━━ THE RECORDS ━━

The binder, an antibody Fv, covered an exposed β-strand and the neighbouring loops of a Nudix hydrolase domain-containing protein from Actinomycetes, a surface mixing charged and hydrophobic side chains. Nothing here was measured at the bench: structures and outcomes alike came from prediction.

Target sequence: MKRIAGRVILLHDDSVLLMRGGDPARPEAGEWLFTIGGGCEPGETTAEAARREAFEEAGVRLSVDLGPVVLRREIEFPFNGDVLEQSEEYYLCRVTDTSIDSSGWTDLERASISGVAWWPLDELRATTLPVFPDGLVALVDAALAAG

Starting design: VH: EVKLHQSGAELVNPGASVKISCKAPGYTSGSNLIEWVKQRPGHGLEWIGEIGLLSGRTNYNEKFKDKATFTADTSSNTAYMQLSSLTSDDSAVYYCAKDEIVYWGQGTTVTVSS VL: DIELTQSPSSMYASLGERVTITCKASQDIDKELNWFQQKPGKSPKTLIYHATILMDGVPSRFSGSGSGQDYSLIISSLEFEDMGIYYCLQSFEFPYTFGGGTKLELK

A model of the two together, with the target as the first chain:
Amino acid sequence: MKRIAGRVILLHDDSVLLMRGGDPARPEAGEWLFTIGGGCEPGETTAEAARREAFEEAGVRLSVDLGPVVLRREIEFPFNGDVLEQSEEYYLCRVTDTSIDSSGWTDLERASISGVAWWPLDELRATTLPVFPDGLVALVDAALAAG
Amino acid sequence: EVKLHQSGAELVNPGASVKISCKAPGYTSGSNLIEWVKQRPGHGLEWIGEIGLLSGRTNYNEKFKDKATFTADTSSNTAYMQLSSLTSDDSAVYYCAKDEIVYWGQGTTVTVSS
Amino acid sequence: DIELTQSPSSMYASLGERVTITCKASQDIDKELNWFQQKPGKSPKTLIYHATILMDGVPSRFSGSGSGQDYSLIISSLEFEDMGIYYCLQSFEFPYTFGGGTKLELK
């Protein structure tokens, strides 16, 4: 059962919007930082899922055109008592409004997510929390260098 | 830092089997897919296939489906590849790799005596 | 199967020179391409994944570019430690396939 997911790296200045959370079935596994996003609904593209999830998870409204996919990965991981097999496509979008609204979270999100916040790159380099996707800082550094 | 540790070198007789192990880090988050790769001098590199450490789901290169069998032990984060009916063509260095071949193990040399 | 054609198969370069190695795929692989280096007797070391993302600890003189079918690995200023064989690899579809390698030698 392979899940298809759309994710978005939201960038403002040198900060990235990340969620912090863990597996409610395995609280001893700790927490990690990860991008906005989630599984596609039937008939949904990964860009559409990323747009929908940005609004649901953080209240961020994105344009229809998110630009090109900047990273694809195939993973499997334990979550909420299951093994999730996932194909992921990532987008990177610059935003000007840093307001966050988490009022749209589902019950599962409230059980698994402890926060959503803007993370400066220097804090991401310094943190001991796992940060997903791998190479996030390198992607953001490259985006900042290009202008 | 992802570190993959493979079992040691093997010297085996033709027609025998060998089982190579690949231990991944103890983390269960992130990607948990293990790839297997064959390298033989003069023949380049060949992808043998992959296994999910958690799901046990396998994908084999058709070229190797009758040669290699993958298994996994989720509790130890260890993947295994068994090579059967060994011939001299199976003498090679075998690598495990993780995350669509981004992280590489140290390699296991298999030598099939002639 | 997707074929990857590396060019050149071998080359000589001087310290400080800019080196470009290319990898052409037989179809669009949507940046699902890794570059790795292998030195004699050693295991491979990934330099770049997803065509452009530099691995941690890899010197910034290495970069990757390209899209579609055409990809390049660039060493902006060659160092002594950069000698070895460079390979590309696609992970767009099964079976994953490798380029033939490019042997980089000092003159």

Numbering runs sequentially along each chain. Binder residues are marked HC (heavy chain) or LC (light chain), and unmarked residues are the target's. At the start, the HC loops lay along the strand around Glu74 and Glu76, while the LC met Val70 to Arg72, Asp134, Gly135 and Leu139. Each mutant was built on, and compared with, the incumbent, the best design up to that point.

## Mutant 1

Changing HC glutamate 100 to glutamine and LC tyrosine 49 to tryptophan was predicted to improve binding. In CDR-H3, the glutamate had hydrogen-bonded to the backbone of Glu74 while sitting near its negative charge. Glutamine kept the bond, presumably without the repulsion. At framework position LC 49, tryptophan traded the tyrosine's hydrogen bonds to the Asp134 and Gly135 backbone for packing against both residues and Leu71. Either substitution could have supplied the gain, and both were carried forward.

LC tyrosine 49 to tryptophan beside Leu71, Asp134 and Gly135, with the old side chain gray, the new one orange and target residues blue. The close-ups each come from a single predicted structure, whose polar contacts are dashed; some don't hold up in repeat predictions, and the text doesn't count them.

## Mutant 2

━━━

Wherever the word "each" appears in the entries above, copy that whole line.

Numbering runs sequentially along each chain. Binder residues are marked HC (heavy chain) or LC (light chain), and unmarked residues are the target's. At the start, the HC loops lay along the strand around Glu74 and Glu76, while the LC met Val70 to Arg72, Asp134, Gly135 and Leu139. Each mutant was built on, and compared with, the incumbent, the best design up to that point.
LC tyrosine 49 to tryptophan beside Leu71, Asp134 and Gly135, with the old side chain gray, the new one orange and target residues blue. The close-ups each come from a single predicted structure, whose polar contacts are dashed; some don't hold up in repeat predictions, and the text doesn't count them.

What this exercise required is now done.